The cumulative damage results for critical regions—pinion lower flank, top rack lower flank, middle rack upper flank, and bottom rack upper flank—show that bending fatigue damage is negligible, and contact fatigue damage is extremely low. For example, the bottom rack upper flank, which experiences the highest loads, has a cumulative damage degree of only \( 1.36 \times 10^{-5} \), corresponding to a fatigue life of \( 3.11 \times 10^{11} \) cycles, far exceeding the design life. The equivalent loads and safety factors for the rack are summarized in the table below, demonstrating high safety margins.
| Region | Equivalent Load \( F_{eq} \) (kN) for Contact | Equivalent Stress \( \sigma_H \) (MPa) | Safety Factor \( S_H \) | Equivalent Load \( F_{eq} \) (kN) for Bending | Equivalent Stress \( \sigma_F \) (MPa) | Safety Factor \( S_F \) |
|---|---|---|---|---|---|---|
| Top Rack | 1040 | 678.5 | 1.86 | 1344 | 111.6 | 6.97 |
| Middle Rack | 779 | 587.2 | 2.15 | 1059 | 87.9 | 8.89 |
| Bottom Rack | 1206 | 730.7 | 1.73 | 1449 | 120.3 | 6.49 |
These results indicate that the rack and pinion gear system has sufficient strength reserves, with contact safety factors above 1.73 and bending safety factors above 6.49, meeting the required thresholds for high-reliability applications (e.g., \( S_{H \min} = 1.50-1.60 \) and \( S_{F \min} = 2.0 \)). Furthermore, the presence of numerous low-load cycles below the fatigue limit may induce strengthening effects, further enhancing the rack and pinion’s durability.
Full-scale simulation tests conducted on a rack and pinion test rig validate these findings. The tests involved \( 4.22 \times 10^5 \) cycles under representative loads, with the rack and pinion operating at 0.2 m/s and a load of 905 kN. Post-test inspections, including surface examination and non-destructive testing, revealed no signs of pitting, cracking, or other damage. The measured root bending stress was approximately 59.2 MPa, lower than the calculated value of 75.1 MPa, confirming the conservative nature of the ISO 6336 standards for large-module rack and pinion gears. Although the test load was slightly lower than the equivalent loads for the top and bottom racks, the high safety factors ensure that the rack and pinion system remains reliable throughout its design life.

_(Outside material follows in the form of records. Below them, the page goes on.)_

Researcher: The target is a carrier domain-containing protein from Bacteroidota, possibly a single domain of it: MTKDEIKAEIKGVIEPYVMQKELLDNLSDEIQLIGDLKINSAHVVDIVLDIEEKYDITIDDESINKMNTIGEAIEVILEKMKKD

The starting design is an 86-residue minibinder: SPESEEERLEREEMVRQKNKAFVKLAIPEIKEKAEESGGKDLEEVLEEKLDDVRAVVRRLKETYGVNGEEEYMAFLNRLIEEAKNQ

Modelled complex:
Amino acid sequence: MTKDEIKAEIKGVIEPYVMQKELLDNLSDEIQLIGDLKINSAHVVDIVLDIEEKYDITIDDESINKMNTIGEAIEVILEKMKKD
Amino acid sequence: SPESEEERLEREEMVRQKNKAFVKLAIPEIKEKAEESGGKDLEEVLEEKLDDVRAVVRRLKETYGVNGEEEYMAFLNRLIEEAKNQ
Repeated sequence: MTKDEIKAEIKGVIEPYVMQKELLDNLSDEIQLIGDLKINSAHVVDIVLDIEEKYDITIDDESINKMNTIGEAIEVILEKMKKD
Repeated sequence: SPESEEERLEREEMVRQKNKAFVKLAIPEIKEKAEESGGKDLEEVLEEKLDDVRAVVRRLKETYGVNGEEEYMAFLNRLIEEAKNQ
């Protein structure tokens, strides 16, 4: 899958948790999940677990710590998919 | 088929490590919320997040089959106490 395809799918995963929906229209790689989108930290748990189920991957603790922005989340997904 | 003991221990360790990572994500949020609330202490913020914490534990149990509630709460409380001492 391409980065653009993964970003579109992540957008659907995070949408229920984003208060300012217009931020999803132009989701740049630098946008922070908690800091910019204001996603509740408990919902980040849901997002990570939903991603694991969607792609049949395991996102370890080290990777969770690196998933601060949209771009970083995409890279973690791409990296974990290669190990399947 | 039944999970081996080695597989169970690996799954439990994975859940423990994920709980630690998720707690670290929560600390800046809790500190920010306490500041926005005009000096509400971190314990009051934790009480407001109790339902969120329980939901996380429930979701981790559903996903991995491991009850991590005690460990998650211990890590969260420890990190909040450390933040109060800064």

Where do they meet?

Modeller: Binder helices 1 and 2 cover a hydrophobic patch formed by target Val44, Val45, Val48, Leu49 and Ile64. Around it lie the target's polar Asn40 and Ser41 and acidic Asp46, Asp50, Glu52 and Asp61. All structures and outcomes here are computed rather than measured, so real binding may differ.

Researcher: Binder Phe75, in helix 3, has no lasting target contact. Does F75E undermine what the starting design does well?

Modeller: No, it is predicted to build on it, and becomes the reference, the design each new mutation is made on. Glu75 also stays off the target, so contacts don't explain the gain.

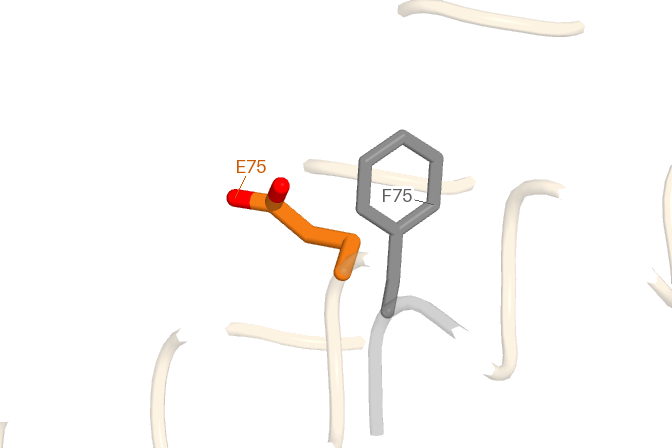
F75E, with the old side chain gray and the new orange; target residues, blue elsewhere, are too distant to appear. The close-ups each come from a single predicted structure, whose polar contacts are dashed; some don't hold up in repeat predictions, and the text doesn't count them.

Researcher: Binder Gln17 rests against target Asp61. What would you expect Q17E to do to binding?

In conclusion, the rack and pinion gear in ship lifts exhibits robust performance under operational loads. The load model, incorporating deterministic and random components, accurately captures the load variations, enabling precise fatigue life predictions. The compiled load spectra reveal that loads are concentrated on specific flanks depending on the rack region, with the bottom rack upper flank being the most critical. However, the cumulative fatigue damage is minimal, and the safety factors are well above requirements. This study underscores the reliability of rack and pinion systems in heavy-duty applications and provides a framework for future assessments of similar mechanisms.